→ EXERCISE
Line count for "lysine": say how many lines of the data contain it, with no other text.

======== EXERCISE DATA

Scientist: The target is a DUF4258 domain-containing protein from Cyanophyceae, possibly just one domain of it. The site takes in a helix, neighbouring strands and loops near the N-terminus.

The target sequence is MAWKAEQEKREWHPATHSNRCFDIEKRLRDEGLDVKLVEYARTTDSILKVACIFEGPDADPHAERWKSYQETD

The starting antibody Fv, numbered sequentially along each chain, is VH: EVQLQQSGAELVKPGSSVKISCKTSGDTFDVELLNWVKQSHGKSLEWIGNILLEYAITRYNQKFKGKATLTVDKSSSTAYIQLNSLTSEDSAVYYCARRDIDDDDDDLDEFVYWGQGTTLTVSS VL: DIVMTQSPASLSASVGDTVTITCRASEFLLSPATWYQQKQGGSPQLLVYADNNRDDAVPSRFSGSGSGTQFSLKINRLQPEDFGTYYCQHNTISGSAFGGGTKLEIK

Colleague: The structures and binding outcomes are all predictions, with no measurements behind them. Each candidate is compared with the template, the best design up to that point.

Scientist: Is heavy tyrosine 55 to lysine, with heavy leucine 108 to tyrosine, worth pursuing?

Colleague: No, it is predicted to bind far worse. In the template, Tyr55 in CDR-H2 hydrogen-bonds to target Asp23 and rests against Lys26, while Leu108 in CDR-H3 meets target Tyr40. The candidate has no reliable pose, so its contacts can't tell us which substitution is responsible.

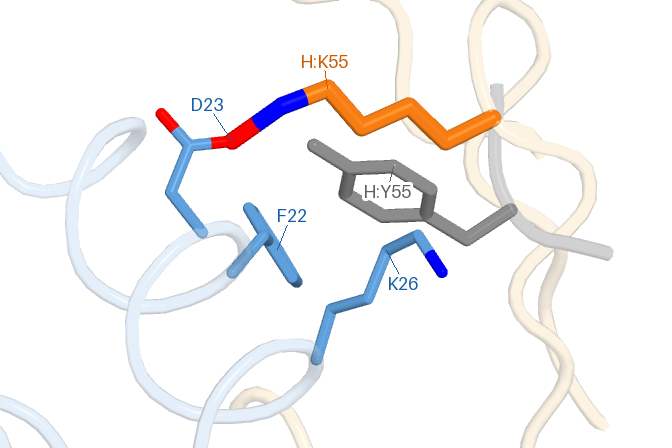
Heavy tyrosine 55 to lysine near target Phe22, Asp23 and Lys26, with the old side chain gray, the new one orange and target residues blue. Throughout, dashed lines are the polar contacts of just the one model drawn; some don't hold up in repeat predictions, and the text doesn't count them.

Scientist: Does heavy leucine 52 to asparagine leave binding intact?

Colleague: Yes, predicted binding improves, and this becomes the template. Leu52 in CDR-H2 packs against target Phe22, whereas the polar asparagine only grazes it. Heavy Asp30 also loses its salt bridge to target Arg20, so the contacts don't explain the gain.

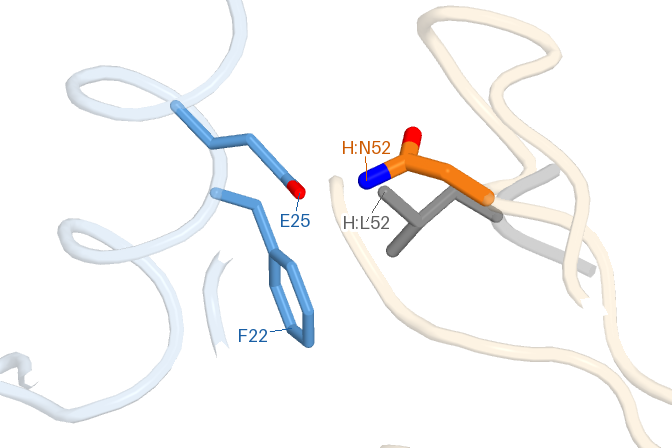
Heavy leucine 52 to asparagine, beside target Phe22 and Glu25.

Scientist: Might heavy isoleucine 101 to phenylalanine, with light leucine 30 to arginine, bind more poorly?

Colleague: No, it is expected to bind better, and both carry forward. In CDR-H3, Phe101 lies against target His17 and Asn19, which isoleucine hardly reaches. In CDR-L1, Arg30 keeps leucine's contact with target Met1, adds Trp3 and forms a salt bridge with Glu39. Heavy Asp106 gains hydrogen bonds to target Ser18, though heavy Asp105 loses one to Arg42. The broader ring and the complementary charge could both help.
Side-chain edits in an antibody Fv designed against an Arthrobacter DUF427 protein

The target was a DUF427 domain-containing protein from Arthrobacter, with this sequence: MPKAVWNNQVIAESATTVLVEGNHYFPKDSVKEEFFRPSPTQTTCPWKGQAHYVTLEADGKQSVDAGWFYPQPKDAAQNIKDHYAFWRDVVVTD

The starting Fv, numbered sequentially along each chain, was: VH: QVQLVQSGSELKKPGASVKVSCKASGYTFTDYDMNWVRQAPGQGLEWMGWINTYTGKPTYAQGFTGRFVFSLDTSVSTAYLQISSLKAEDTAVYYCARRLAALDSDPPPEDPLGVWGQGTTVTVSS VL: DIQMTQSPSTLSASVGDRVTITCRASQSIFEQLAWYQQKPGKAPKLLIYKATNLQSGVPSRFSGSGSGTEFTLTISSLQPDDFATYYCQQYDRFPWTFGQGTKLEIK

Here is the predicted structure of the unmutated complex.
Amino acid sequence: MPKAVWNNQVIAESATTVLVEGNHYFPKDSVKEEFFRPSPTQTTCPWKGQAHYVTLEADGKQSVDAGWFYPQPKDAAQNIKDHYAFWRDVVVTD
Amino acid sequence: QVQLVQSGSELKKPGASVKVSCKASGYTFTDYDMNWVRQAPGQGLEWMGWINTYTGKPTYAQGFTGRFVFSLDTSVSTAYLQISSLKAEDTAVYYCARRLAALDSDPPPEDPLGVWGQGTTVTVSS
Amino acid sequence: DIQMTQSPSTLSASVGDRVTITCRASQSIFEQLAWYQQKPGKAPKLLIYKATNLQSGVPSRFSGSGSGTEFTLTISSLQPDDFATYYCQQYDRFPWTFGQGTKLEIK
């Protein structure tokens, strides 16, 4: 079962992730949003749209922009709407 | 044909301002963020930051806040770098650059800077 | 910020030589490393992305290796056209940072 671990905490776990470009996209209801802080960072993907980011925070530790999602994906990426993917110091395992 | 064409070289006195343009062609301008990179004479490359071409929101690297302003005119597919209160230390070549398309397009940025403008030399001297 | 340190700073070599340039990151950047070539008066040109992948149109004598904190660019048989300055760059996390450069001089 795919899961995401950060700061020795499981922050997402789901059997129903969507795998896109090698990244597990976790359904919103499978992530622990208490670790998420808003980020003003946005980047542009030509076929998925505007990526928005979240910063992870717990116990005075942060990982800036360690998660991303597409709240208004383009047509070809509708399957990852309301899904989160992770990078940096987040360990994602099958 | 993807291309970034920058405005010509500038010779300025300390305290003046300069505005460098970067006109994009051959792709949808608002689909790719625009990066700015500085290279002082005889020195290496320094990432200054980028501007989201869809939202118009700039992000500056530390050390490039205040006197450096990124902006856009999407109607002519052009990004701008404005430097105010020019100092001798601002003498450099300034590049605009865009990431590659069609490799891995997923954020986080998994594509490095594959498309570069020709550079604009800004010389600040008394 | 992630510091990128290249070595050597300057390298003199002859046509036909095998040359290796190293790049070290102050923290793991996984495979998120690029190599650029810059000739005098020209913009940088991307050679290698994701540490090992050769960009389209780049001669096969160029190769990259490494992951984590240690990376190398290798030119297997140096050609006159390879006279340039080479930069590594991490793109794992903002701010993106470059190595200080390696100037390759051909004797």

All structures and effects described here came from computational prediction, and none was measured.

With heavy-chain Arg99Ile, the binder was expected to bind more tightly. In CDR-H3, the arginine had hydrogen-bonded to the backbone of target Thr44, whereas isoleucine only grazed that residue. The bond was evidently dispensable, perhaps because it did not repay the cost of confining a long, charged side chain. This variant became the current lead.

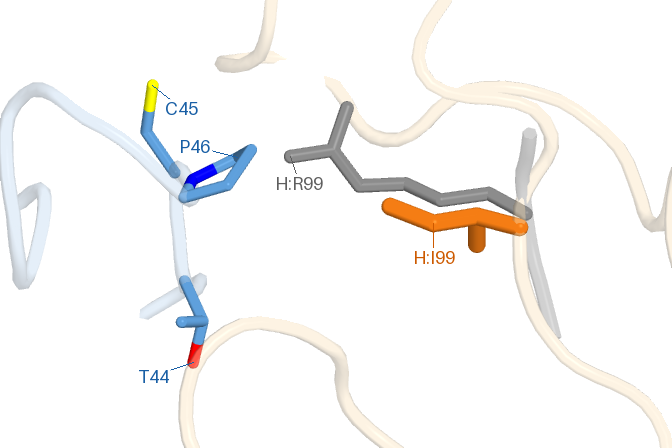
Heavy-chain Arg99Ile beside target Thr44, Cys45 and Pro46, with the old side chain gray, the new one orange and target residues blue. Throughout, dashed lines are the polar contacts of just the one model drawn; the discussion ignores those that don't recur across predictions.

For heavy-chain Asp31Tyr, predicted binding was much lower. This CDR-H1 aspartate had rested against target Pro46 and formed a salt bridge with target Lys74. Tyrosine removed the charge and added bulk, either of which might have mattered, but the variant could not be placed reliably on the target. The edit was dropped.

================

→ THE COMPLETED TASK
2